When you perform VO2 max intervals, you are sacrificing volume for intensity. This is because these types of workouts are hard, and simply cannot be sustained for long.
Therefore, because the latter stages of your ultramarathon training should be focused on specificity, VO2 max intervals are best done during the early stages of a training cycle. Because the training adaptations to this type of workout occurs fairly quickly, it’s typically recommended that ultrarunners incorporate intervals for only one to two mesocycles (typically mesocycles are around 3-4 weeks each).
How Often Should I Perform VO2 Max Intervals?
The frequency of interval workouts absolutely depends on your fitness level and experience. For newer athletes, I recommend starting off with one interval workout per week. More experienced athletes can certainly incorporate two interval workouts per week, and advanced athletes can even attempt to have greater adaptations with back-to-back interval workouts.
Remember: higher intensity equals shorter adaptation process, but comes at the cost of longer recovery time. When incorporating VO2 max intervals into your training, you need to put an emphasis on recovery (both rest and nutrition), and monitor your body closely for fatigue. Ultimately, you do not ever want to incorporate interval workouts into your training plan in a way that will hinder your overall ultramarathon goals.
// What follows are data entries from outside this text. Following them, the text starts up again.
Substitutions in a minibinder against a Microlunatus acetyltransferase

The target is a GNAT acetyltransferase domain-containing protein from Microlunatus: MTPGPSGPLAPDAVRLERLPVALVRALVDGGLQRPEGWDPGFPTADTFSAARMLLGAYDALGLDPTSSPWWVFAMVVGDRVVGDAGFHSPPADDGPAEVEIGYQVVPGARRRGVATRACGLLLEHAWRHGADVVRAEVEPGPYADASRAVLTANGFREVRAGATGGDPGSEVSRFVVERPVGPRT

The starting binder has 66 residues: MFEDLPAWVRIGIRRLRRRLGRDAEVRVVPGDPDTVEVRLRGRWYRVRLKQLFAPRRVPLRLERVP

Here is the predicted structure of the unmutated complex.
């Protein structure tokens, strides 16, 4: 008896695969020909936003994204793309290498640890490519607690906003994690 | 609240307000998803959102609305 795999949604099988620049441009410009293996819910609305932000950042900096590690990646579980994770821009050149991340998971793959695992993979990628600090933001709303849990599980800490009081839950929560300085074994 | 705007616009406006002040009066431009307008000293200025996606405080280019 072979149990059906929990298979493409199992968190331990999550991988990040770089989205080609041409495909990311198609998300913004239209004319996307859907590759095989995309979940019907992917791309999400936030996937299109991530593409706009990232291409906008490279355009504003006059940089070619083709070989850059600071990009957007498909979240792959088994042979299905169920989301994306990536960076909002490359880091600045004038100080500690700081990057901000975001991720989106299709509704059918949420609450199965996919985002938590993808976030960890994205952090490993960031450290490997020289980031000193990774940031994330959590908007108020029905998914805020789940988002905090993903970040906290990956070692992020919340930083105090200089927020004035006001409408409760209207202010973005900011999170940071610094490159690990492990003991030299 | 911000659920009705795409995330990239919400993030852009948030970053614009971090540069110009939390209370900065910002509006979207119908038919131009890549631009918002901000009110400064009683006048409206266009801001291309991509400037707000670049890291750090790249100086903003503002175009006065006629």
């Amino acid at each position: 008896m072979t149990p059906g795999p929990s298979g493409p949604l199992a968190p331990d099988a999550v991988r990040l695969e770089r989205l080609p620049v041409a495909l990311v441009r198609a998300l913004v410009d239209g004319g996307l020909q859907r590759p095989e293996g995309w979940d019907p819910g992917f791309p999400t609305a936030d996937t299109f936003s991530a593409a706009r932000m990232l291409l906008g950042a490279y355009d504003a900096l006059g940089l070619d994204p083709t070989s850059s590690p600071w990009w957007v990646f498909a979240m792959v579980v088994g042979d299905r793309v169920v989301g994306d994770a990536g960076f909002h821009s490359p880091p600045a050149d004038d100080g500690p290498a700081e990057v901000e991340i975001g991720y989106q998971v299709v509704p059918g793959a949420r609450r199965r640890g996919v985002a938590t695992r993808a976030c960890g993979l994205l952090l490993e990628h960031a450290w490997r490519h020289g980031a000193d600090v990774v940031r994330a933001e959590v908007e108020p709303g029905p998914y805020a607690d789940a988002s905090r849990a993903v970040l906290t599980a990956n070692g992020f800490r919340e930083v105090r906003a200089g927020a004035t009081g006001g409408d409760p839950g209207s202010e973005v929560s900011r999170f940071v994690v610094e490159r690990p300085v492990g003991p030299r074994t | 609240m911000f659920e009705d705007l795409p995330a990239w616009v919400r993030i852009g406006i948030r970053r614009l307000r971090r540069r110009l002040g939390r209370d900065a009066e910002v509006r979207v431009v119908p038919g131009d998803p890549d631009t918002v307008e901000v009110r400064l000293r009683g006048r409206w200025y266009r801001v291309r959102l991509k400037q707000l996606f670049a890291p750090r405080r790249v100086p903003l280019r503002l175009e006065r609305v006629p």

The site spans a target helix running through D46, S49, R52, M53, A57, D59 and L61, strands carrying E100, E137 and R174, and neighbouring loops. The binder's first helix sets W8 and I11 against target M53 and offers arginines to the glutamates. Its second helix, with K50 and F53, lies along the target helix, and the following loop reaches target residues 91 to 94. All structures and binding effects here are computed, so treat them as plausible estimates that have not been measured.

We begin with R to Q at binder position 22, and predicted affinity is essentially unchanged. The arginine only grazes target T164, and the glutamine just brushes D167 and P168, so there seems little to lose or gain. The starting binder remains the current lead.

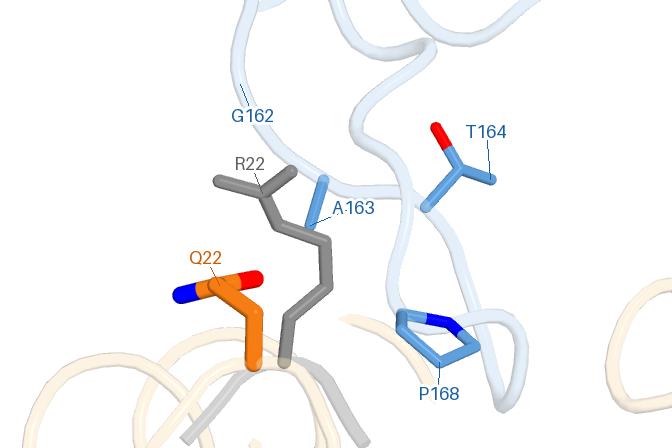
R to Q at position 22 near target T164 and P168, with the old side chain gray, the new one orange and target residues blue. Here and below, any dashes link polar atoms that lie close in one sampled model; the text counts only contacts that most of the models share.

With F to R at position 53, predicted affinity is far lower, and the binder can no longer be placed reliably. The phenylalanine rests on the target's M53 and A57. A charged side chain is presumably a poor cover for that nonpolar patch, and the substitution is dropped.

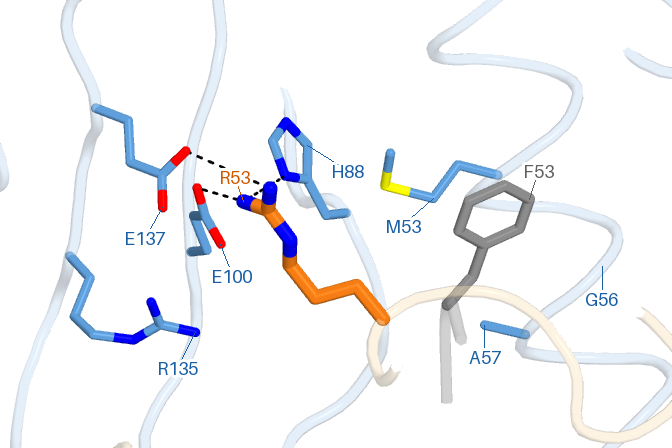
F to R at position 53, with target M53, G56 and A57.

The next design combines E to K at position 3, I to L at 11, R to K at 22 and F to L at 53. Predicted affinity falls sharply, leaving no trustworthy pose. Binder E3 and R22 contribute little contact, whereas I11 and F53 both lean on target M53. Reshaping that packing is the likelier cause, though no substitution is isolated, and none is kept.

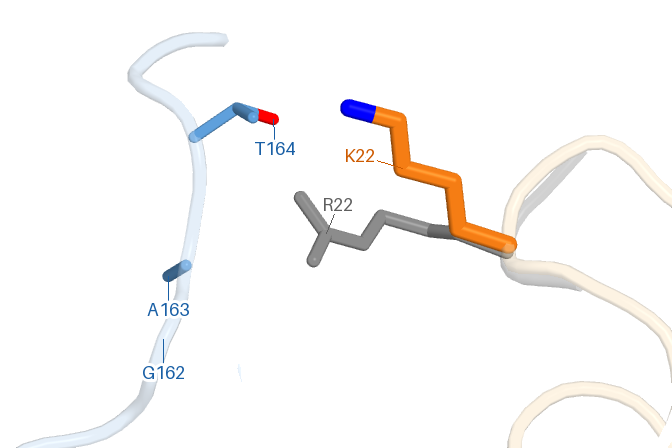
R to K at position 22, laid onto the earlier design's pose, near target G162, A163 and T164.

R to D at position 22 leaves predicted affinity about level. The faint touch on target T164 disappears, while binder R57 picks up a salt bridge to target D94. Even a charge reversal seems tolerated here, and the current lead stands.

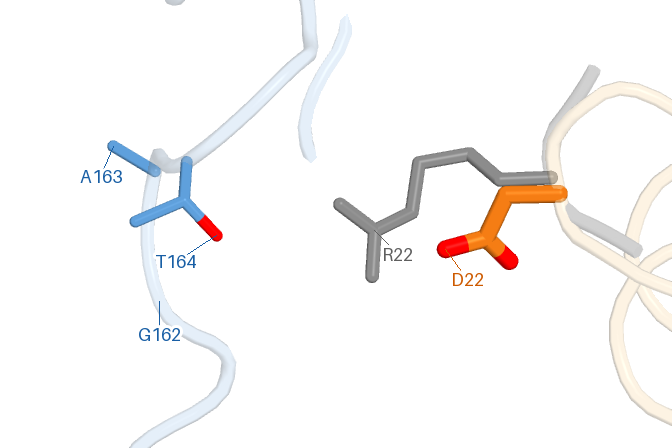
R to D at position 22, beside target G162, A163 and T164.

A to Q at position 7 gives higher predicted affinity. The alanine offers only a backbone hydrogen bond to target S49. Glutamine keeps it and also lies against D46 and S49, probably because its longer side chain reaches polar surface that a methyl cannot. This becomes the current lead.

As an ultrarunner myself who is always significantly more comfortable running at my “all day” pace versus the highly uncomfortable “I might puke” pace, I get the hesitation and lack of enjoyment these types of workouts can bring.
BUT…when you consider that significant improvements in overall running fitness can occur in a short period of time with these types of workouts, it almost seems foolish to NOT incorporate them into your training.
- Helgerud, J., Høydal, K., Wang, E., Karlsen, T., Berg, P., Bjerkaas, M., Simonsen, T., Helgesen, C., Hjorth, N., Bach, R., & Hoff, J. (2007). Aerobic high-intensity intervals improve VO2max more than moderate training. Medicine and science in sports and exercise, 39(4), 665–671. https://doi.org/10.1249/mss.0b013e3180304570
- Koop, J. (2021). Training Essentials for Ultrarunning (2nd Ed.). Koop Endurance Services, LLC
- Seiler, S., & Sjursen, J. E. (2004). Effect of work duration on physiological and rating scale of perceived exertion responses during self-paced interval training. Scandinavian journal of medicine & science in sports, 14(5), 318–325. https://doi.org/10.1046/j.1600-0838.2003.00353.x
- Townsend, L. K., Islam, H., Dunn, E., Eys, M., Robertson-Wilson, J., & Hazell, T. J. (2017). Modified sprint interval training protocols. Part II. Psychological responses. Applied physiology, nutrition, and metabolism = Physiologie appliquee, nutrition et metabolisme, 42(4), 347–353. https://doi.org/10.1139/apnm-2016-0479
- United Endurance Sports Coaching Academy (2021). Ultrarunning Coach Certification.